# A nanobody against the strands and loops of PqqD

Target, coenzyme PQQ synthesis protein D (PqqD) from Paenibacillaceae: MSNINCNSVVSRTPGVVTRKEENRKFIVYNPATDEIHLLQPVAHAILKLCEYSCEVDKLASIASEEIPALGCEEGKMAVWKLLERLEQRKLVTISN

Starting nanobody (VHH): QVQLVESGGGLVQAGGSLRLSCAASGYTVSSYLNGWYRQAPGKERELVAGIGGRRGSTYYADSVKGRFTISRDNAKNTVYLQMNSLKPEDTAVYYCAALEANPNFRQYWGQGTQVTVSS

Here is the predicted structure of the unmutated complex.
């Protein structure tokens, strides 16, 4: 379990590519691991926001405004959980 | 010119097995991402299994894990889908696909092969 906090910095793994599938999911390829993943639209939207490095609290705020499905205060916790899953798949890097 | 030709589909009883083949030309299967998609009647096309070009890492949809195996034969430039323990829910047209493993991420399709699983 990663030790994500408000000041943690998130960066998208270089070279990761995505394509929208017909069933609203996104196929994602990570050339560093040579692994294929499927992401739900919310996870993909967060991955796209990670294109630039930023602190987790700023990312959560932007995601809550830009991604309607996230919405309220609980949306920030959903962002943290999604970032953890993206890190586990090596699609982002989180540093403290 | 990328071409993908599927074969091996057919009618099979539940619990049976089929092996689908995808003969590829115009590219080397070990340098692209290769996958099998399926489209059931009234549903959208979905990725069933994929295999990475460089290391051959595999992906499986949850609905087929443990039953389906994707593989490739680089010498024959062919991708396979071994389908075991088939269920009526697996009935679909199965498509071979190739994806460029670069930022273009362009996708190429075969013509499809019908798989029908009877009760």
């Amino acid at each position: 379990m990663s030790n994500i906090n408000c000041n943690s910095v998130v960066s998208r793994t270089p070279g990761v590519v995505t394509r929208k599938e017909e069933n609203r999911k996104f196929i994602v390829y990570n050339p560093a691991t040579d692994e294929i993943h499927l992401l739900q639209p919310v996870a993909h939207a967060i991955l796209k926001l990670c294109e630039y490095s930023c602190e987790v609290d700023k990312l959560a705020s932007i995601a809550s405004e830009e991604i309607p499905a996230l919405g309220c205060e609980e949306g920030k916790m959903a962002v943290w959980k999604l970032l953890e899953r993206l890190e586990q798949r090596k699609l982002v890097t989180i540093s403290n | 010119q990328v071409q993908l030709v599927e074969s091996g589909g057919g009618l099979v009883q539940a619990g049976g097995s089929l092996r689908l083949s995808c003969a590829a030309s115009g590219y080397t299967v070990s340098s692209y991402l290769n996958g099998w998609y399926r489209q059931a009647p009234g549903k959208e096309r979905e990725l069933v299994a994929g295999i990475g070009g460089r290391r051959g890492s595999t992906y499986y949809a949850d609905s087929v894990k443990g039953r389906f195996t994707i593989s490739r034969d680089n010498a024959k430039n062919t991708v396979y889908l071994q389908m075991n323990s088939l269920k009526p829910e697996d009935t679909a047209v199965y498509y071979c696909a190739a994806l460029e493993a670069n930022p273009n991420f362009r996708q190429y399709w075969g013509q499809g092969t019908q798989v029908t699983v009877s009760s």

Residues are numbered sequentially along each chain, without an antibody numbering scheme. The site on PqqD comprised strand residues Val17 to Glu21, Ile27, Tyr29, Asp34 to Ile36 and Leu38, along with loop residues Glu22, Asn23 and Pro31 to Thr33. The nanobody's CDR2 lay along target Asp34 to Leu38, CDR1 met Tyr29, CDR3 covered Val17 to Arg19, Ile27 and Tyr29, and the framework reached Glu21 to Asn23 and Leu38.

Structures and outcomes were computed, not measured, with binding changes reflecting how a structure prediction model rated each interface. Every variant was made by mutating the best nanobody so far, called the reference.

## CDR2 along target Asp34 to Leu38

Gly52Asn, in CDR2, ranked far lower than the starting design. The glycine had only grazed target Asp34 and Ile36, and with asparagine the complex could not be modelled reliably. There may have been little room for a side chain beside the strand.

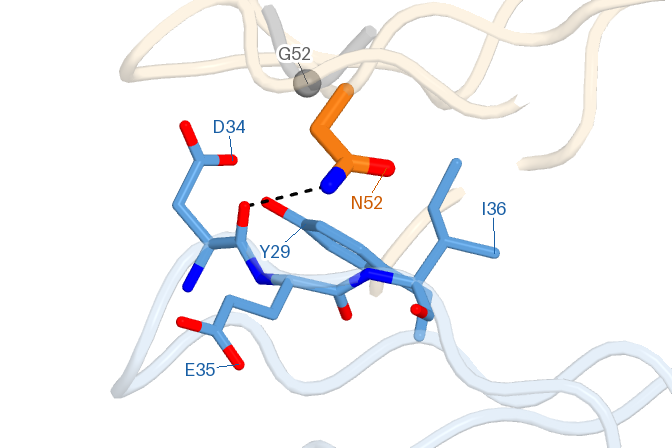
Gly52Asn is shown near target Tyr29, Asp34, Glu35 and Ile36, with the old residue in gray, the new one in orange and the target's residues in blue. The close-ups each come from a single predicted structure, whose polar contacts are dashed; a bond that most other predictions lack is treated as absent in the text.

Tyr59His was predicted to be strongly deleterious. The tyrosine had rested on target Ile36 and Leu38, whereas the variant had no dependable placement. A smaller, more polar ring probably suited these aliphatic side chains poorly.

● **PROBLEM STATEMENT**
Show all lines in the records above that hold "complex".

● **ANSWER SPACE**
Here is the predicted structure of the unmutated complex.
Gly52Asn, in CDR2, ranked far lower than the starting design. The glycine had only grazed target Asp34 and Ile36, and with asparagine the complex could not be modelled reliably. There may have been little room for a side chain beside the strand.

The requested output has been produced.